BRIEF = Produce an exact copy of the first line of the data below and each line after it, please, up to and including the one with "Predicted complex (target, then".
------------
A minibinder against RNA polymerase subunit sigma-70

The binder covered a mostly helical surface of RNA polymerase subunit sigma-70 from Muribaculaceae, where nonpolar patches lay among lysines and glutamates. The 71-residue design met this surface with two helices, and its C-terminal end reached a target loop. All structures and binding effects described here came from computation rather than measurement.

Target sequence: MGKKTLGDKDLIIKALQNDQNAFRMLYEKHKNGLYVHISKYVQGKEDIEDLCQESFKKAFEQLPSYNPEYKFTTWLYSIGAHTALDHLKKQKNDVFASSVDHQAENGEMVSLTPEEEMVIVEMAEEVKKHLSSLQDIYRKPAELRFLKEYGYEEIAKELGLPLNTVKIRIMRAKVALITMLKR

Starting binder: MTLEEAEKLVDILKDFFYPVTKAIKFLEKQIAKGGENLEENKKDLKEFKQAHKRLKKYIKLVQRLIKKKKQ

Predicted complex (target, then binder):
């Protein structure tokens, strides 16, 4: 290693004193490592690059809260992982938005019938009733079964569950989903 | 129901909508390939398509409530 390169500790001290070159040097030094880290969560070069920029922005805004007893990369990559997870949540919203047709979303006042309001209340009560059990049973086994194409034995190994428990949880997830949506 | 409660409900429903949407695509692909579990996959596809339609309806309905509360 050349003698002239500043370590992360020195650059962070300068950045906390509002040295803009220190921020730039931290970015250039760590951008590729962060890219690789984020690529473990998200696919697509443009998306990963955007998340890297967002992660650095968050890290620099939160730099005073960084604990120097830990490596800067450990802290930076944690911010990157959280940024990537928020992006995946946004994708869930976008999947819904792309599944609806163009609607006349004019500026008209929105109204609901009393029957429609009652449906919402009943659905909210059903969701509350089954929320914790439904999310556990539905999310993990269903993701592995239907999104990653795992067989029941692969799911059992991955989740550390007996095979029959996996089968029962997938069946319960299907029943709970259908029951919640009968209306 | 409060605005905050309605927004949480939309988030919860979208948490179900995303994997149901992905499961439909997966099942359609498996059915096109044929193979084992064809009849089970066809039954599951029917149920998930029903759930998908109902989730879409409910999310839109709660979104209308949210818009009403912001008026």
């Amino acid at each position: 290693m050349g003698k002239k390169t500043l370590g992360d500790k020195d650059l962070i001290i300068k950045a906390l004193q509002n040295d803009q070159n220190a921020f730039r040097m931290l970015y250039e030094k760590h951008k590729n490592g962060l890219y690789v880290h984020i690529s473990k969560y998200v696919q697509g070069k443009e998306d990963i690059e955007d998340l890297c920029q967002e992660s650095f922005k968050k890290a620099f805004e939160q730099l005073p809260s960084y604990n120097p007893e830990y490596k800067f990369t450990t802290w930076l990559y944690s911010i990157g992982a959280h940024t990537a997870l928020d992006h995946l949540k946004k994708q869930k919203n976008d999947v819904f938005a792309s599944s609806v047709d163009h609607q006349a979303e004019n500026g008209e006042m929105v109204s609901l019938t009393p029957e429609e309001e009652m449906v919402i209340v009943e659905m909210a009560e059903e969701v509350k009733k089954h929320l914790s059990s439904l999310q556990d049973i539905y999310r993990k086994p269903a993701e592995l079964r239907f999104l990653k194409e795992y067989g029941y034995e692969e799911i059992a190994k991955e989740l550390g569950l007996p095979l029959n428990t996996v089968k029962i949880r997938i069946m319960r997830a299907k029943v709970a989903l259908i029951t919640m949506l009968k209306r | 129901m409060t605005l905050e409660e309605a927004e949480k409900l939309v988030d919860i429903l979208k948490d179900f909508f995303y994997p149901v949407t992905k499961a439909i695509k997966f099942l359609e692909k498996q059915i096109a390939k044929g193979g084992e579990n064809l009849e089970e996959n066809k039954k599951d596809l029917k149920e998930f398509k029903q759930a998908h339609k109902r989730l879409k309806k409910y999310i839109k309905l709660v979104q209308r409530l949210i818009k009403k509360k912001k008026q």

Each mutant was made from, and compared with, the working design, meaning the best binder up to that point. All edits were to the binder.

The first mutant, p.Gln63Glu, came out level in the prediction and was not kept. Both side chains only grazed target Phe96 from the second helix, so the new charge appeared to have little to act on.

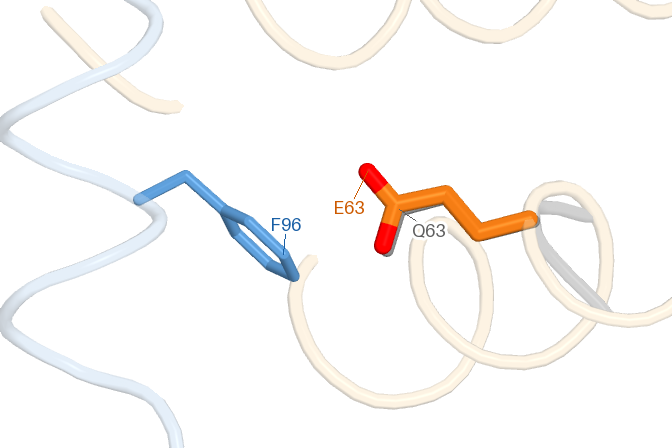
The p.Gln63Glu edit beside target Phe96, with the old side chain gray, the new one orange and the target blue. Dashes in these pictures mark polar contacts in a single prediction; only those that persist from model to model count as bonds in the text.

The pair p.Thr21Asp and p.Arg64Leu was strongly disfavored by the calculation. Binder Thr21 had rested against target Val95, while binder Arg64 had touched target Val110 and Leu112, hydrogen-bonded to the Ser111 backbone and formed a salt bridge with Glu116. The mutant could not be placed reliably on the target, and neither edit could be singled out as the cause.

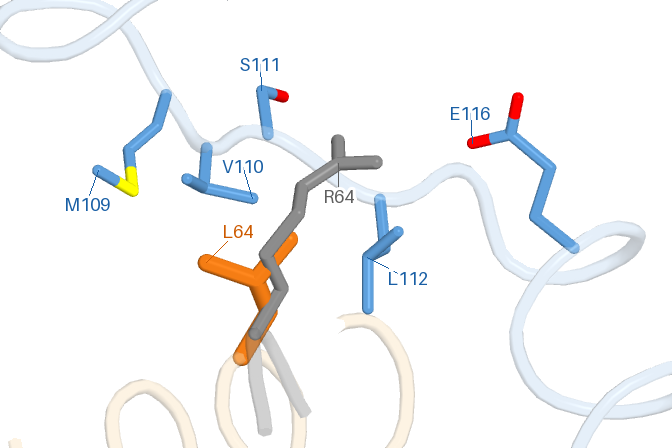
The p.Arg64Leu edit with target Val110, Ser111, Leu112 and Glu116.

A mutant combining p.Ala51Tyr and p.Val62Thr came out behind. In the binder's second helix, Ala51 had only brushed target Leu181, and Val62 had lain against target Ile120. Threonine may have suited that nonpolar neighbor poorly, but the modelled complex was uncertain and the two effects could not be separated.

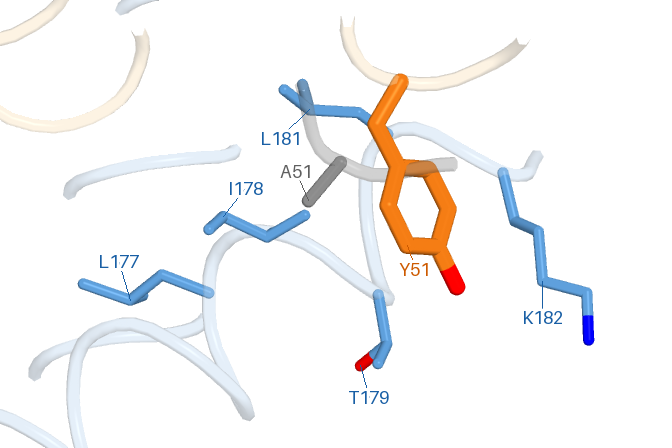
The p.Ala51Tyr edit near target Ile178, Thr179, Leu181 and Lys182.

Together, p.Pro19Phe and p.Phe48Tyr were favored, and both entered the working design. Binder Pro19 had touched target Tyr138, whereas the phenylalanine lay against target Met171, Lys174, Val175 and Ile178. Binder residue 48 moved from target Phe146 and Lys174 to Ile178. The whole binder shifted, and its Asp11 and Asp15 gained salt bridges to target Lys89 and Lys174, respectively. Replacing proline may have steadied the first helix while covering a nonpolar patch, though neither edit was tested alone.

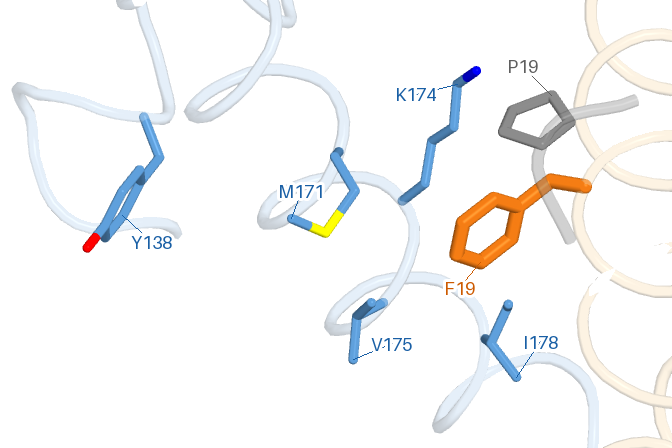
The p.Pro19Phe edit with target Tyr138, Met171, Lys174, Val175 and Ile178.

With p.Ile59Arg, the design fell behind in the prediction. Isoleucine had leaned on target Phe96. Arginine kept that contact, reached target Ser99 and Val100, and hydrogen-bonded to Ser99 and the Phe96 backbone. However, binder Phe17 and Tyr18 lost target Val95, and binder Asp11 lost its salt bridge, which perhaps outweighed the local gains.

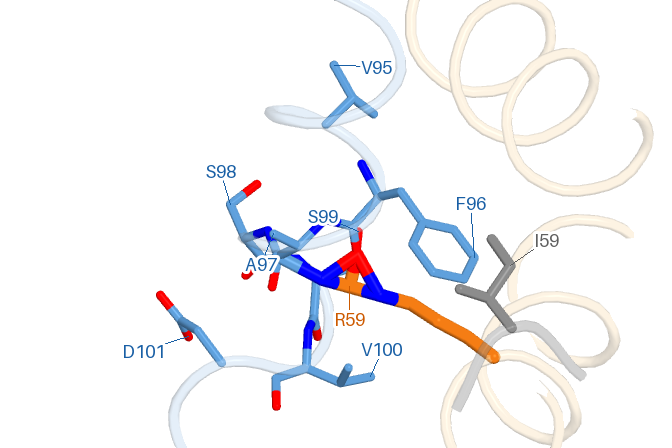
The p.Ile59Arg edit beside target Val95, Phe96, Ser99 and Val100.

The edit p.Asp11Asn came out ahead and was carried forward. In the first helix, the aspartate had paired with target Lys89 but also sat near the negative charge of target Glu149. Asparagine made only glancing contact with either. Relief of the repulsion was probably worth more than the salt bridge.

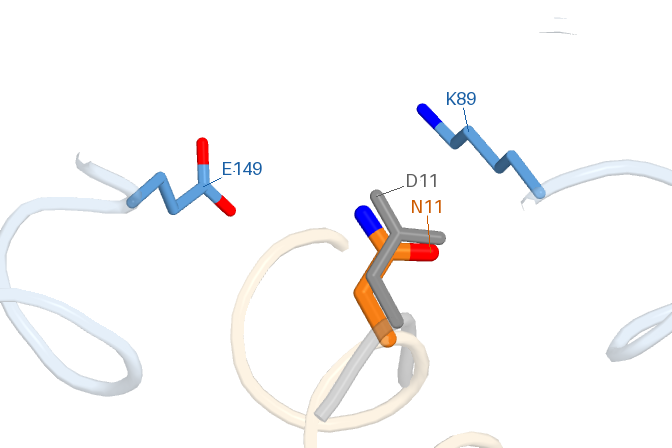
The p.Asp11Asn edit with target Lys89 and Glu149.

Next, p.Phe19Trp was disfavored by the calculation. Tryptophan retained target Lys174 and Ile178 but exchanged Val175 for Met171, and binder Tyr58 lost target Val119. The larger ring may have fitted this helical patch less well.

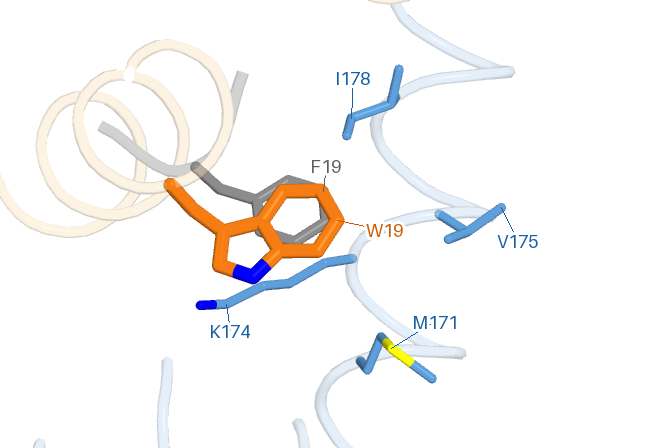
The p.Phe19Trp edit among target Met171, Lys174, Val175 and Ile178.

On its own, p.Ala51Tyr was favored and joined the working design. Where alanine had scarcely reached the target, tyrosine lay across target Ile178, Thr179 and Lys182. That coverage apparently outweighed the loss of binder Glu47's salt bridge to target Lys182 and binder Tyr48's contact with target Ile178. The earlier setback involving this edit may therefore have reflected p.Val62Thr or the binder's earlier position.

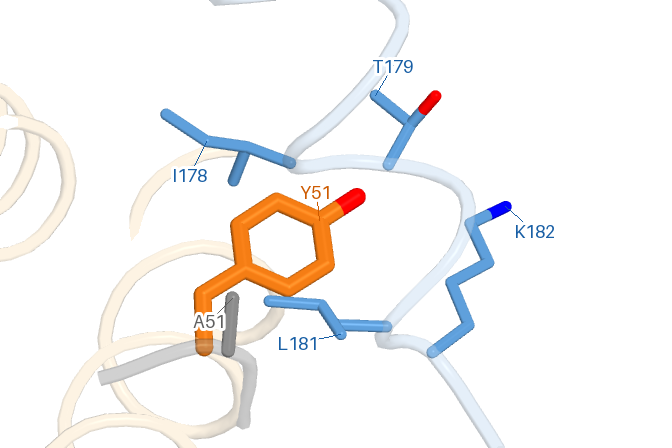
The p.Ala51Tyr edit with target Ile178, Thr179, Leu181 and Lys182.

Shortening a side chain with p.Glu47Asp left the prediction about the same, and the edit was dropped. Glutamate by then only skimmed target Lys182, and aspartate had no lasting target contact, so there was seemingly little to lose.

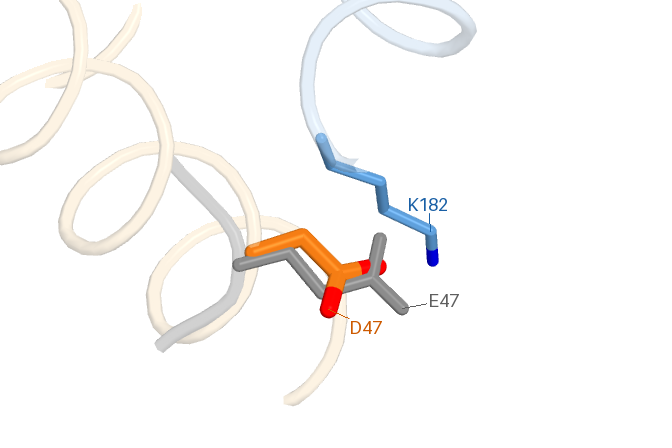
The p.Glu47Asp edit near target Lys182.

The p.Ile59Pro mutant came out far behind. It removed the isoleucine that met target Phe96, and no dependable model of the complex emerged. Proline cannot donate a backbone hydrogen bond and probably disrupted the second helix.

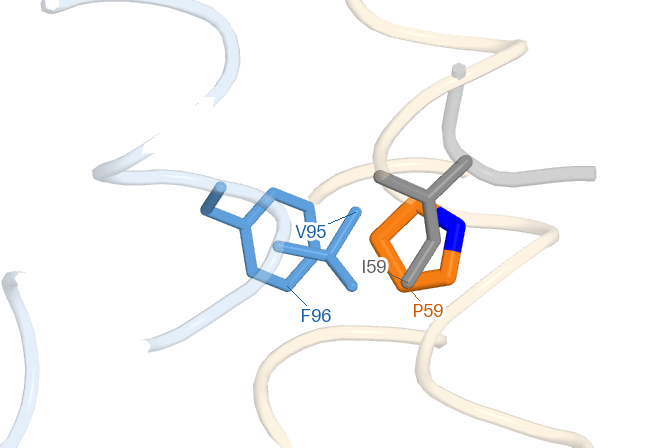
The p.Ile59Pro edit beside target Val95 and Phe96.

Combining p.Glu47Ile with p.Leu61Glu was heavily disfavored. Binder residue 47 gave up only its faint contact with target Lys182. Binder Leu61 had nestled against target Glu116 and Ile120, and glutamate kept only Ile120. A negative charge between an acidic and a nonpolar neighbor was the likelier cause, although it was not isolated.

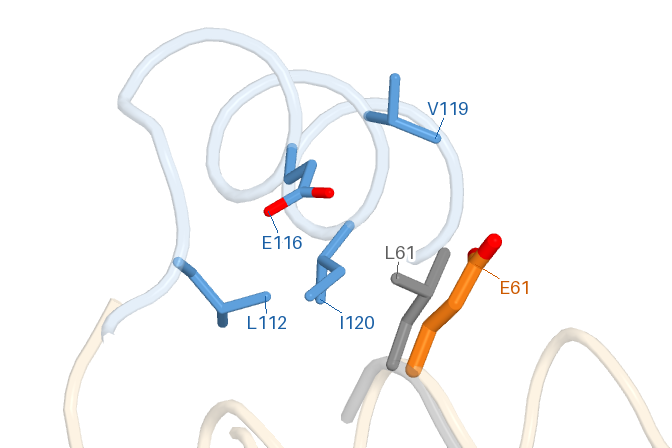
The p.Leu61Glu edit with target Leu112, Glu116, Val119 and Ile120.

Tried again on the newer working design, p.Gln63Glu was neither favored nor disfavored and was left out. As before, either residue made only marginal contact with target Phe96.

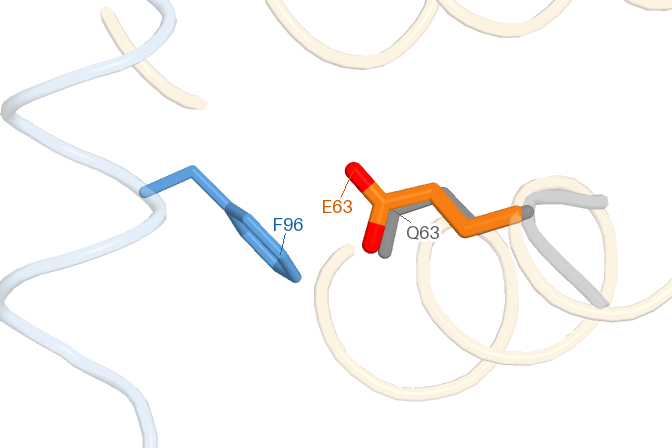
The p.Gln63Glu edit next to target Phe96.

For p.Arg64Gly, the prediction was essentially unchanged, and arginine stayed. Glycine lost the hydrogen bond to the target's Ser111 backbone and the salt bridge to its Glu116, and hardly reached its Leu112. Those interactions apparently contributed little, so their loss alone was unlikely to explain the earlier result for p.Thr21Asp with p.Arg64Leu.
------------
SOLUTION FOR THIS PROBLEM =
A minibinder against RNA polymerase subunit sigma-70

The binder covered a mostly helical surface of RNA polymerase subunit sigma-70 from Muribaculaceae, where nonpolar patches lay among lysines and glutamates. The 71-residue design met this surface with two helices, and its C-terminal end reached a target loop. All structures and binding effects described here came from computation rather than measurement.

Target sequence: MGKKTLGDKDLIIKALQNDQNAFRMLYEKHKNGLYVHISKYVQGKEDIEDLCQESFKKAFEQLPSYNPEYKFTTWLYSIGAHTALDHLKKQKNDVFASSVDHQAENGEMVSLTPEEEMVIVEMAEEVKKHLSSLQDIYRKPAELRFLKEYGYEEIAKELGLPLNTVKIRIMRAKVALITMLKR

Starting binder: MTLEEAEKLVDILKDFFYPVTKAIKFLEKQIAKGGENLEENKKDLKEFKQAHKRLKKYIKLVQRLIKKKKQ

Predicted complex (target, then binder):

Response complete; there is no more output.